▸ **ENTRIES PROVIDED**
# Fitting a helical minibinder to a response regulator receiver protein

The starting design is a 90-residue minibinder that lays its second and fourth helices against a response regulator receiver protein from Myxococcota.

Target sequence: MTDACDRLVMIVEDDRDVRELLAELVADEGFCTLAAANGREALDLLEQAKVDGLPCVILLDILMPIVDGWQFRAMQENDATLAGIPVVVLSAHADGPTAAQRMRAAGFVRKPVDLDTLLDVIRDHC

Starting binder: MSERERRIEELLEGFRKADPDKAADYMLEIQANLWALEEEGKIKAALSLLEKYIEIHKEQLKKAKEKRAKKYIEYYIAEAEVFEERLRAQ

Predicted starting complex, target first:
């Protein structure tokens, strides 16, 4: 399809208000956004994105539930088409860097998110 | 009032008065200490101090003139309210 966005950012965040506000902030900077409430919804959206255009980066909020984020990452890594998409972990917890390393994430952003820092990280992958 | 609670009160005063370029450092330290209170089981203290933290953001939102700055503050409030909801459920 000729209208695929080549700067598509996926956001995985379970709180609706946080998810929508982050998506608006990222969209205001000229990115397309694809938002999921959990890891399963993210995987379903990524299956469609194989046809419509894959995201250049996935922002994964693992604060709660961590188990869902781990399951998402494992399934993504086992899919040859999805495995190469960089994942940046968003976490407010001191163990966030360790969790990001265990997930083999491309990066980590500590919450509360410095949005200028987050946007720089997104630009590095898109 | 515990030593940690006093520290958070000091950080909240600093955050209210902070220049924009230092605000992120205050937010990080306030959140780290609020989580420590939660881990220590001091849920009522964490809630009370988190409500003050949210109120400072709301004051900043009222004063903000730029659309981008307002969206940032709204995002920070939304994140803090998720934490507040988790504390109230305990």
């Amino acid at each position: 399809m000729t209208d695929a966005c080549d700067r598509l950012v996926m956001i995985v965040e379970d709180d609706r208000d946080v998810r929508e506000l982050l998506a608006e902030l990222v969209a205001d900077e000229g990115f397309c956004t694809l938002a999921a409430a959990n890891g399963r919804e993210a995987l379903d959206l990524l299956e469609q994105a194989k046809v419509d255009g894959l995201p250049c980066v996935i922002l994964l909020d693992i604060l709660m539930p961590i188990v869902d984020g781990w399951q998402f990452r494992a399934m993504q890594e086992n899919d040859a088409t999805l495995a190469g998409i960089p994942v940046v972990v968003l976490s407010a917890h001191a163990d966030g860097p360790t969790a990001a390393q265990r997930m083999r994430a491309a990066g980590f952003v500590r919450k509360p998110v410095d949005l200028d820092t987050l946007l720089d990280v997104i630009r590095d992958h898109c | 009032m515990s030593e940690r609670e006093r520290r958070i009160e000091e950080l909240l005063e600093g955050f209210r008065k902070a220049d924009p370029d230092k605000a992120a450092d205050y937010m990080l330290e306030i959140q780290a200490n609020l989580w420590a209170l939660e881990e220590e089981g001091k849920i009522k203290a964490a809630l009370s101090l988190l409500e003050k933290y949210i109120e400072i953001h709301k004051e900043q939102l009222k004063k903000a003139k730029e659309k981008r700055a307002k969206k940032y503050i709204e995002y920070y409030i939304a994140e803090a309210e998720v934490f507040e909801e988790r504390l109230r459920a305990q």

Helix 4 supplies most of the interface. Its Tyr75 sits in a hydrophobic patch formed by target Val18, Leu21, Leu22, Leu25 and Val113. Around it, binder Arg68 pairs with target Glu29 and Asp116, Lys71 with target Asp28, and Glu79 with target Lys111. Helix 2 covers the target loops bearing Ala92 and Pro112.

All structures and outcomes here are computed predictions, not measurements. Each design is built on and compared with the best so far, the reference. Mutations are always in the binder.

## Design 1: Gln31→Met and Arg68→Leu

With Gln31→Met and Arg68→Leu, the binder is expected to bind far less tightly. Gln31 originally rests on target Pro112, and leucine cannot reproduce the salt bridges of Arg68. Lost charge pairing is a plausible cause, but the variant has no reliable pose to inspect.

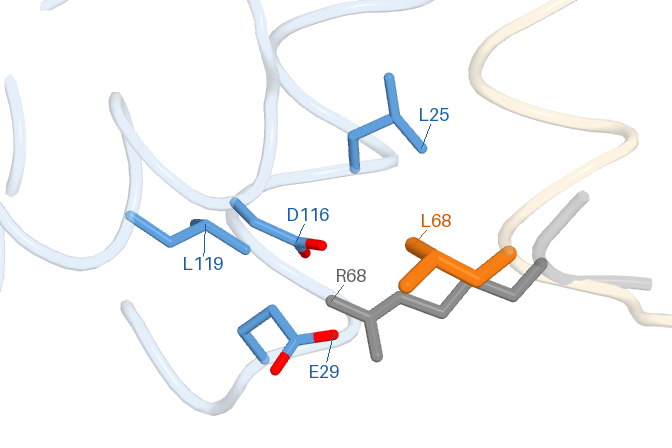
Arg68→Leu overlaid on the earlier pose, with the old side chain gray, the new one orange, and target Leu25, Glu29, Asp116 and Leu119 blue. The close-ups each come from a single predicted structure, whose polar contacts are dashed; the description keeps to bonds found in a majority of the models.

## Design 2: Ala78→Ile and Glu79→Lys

▸ **DESCRIPTION OF THE TASK**
All that belongs in the answer is an exact copy of the lines from the start of the records above through the line with "structure tokens, strides".

▸ **RESPONSE TO THIS TASK**
# Fitting a helical minibinder to a response regulator receiver protein

The starting design is a 90-residue minibinder that lays its second and fourth helices against a response regulator receiver protein from Myxococcota.

Target sequence: MTDACDRLVMIVEDDRDVRELLAELVADEGFCTLAAANGREALDLLEQAKVDGLPCVILLDILMPIVDGWQFRAMQENDATLAGIPVVVLSAHADGPTAAQRMRAAGFVRKPVDLDTLLDVIRDHC

Starting binder: MSERERRIEELLEGFRKADPDKAADYMLEIQANLWALEEEGKIKAALSLLEKYIEIHKEQLKKAKEKRAKKYIEYYIAEAEVFEERLRAQ

Predicted starting complex, target first:
């Protein structure tokens, strides 16, 4: 399809208000956004994105539930088409860097998110 | 009032008065200490101090003139309210 966005950012965040506000902030900077409430919804959206255009980066909020984020990452890594998409972990917890390393994430952003820092990280992958 | 609670009160005063370029450092330290209170089981203290933290953001939102700055503050409030909801459920 000729209208695929080549700067598509996926956001995985379970709180609706946080998810929508982050998506608006990222969209205001000229990115397309694809938002999921959990890891399963993210995987379903990524299956469609194989046809419509894959995201250049996935922002994964693992604060709660961590188990869902781990399951998402494992399934993504086992899919040859999805495995190469960089994942940046968003976490407010001191163990966030360790969790990001265990997930083999491309990066980590500590919450509360410095949005200028987050946007720089997104630009590095898109 | 515990030593940690006093520290958070000091950080909240600093955050209210902070220049924009230092605000992120205050937010990080306030959140780290609020989580420590939660881990220590001091849920009522964490809630009370988190409500003050949210109120400072709301004051900043009222004063903000730029659309981008307002969206940032709204995002920070939304994140803090998720934490507040988790504390109230305990």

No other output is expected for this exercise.